● WHAT TO DO
Lines from the one containing "Tutor: Predicted affinity falls" through the last line of the records below need to be repeated exactly; nothing else, and no pictures.

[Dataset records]
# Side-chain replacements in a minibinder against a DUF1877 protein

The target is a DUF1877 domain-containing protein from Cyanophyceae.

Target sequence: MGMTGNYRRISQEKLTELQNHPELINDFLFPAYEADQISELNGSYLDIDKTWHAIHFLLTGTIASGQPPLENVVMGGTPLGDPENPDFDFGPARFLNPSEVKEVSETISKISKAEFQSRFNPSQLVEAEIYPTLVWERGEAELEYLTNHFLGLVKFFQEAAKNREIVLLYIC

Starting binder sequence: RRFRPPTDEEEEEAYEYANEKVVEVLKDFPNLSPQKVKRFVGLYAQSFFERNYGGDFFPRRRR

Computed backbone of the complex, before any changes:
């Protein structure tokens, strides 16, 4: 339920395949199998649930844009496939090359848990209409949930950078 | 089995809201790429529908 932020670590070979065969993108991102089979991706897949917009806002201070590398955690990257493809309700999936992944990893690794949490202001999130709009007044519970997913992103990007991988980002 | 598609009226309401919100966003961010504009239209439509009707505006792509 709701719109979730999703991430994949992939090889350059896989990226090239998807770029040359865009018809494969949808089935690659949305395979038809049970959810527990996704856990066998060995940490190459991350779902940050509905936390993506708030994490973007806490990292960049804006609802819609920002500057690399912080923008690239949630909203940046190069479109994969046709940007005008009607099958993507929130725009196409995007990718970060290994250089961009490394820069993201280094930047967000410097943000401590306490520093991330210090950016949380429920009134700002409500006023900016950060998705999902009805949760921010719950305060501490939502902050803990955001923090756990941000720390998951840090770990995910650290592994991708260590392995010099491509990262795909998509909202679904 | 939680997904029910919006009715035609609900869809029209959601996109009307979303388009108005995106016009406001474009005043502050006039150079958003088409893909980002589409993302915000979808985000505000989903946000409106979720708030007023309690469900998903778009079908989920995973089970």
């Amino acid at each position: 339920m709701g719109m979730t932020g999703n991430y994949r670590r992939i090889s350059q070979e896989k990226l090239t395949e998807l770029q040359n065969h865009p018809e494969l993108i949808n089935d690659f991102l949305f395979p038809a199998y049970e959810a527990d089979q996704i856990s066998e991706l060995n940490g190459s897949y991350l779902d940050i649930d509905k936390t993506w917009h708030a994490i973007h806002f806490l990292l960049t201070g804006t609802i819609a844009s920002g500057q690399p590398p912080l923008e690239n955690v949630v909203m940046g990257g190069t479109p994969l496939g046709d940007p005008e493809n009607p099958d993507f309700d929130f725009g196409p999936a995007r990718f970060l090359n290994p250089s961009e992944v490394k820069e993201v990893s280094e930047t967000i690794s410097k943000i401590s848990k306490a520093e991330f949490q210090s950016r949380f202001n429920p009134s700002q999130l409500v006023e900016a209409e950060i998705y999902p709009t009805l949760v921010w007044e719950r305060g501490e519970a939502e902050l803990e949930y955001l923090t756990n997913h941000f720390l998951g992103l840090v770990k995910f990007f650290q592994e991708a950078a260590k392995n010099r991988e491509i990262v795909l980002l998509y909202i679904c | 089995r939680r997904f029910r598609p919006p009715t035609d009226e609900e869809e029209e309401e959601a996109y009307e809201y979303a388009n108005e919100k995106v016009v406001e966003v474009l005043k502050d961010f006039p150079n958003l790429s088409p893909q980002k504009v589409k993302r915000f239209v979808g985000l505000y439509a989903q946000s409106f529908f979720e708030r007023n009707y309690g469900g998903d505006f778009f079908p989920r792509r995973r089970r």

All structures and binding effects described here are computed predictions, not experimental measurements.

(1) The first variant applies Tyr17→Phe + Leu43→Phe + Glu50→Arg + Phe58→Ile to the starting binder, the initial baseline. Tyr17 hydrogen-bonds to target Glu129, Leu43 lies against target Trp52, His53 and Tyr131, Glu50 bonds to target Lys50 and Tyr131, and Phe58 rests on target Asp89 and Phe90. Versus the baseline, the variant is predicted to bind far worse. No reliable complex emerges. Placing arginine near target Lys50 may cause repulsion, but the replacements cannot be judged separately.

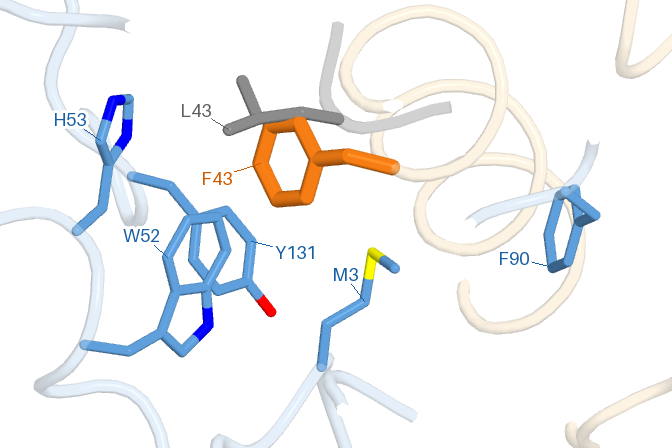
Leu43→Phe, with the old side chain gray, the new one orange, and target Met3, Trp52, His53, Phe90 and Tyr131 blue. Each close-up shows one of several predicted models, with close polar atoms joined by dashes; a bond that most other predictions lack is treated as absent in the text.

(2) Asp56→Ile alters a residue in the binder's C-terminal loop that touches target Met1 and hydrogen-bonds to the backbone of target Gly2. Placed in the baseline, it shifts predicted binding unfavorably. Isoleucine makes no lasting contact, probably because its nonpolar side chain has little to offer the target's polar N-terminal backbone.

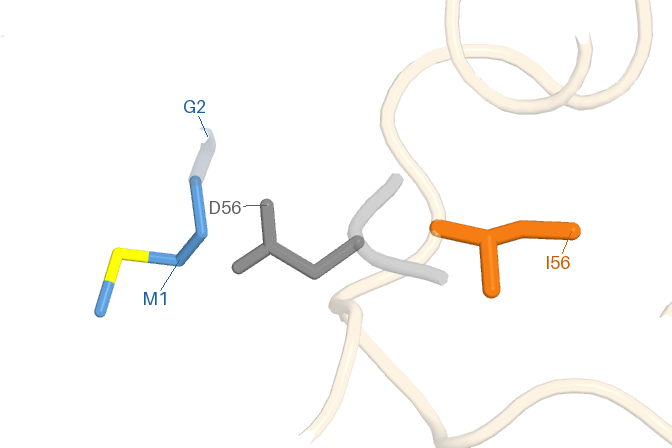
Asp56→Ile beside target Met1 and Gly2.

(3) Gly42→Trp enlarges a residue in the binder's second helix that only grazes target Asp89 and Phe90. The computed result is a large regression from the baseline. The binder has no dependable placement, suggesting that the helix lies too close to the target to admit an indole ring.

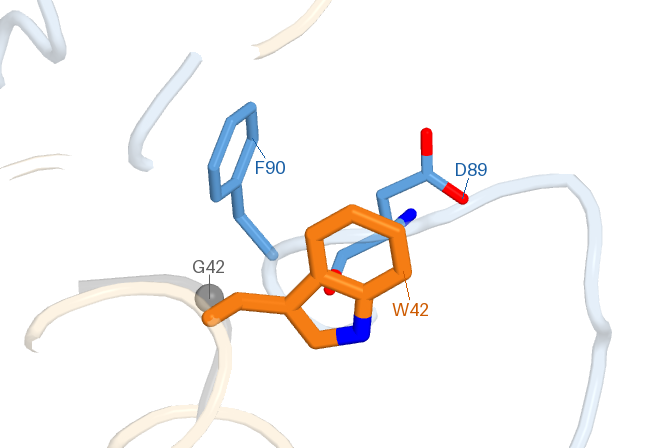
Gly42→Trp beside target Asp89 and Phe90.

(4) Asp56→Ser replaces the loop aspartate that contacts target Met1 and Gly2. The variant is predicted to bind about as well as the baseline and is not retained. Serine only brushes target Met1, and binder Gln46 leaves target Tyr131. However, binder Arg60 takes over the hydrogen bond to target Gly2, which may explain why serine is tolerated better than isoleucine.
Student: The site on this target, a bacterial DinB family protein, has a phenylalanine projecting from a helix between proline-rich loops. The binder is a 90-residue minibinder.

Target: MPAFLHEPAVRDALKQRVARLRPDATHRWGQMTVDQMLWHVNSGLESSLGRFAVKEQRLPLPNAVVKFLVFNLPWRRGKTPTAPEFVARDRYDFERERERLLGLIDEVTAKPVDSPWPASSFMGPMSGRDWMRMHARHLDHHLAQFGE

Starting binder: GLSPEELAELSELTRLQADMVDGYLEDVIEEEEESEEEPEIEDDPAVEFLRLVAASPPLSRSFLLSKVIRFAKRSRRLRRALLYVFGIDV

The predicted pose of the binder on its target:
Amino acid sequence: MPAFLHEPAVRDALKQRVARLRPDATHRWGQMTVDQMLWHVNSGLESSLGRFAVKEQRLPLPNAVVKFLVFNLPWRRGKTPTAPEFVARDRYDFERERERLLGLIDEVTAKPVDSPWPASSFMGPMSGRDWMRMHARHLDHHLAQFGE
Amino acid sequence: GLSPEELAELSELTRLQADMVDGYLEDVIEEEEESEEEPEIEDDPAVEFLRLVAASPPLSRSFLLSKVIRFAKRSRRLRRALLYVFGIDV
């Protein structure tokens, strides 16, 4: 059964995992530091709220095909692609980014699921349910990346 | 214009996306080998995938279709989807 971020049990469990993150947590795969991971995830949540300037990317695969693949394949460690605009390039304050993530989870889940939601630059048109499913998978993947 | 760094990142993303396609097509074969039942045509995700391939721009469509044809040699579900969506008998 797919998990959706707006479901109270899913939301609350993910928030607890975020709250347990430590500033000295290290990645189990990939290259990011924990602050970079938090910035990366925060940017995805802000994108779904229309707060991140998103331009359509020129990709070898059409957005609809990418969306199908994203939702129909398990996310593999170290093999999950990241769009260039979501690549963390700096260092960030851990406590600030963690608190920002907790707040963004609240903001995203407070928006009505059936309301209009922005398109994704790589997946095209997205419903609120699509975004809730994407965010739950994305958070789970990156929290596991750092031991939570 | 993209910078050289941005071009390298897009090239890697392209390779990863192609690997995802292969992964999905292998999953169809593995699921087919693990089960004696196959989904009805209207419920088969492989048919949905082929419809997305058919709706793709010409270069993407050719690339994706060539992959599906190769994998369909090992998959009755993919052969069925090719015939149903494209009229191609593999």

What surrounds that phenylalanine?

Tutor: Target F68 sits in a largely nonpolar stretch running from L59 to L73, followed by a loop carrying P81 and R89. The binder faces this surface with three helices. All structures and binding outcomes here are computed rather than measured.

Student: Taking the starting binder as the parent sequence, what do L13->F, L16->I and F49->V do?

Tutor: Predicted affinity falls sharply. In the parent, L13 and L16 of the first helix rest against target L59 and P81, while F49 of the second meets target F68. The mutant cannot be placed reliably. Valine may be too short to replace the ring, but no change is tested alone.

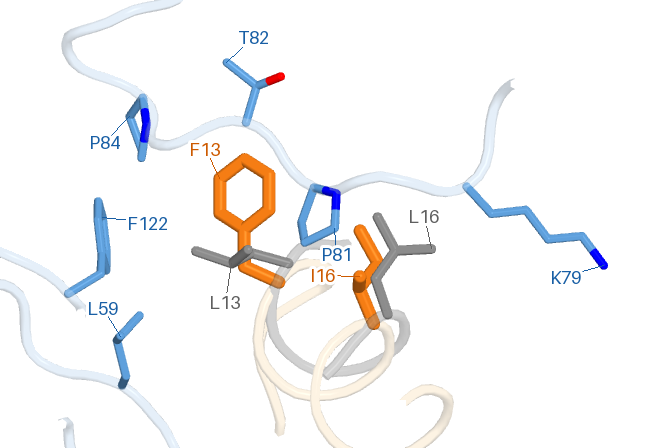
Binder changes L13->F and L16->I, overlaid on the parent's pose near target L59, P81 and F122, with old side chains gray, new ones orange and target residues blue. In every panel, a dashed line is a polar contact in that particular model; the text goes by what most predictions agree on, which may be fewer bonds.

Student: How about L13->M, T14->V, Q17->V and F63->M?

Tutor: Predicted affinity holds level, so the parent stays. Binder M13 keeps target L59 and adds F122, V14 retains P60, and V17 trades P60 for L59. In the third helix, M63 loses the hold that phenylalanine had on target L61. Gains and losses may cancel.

● ANSWER TO THIS PROBLEM
Tutor: Predicted affinity falls sharply. In the parent, L13 and L16 of the first helix rest against target L59 and P81, while F49 of the second meets target F68. The mutant cannot be placed reliably. Valine may be too short to replace the ring, but no change is tested alone.

Binder changes L13->F and L16->I, overlaid on the parent's pose near target L59, P81 and F122, with old side chains gray, new ones orange and target residues blue. In every panel, a dashed line is a polar contact in that particular model; the text goes by what most predictions agree on, which may be fewer bonds.

Student: How about L13->M, T14->V, Q17->V and F63->M?

Tutor: Predicted affinity holds level, so the parent stays. Binder M13 keeps target L59 and adds F122, V14 retains P60, and V17 trades P60 for L59. In the third helix, M63 loses the hold that phenylalanine had on target L61. Gains and losses may cancel.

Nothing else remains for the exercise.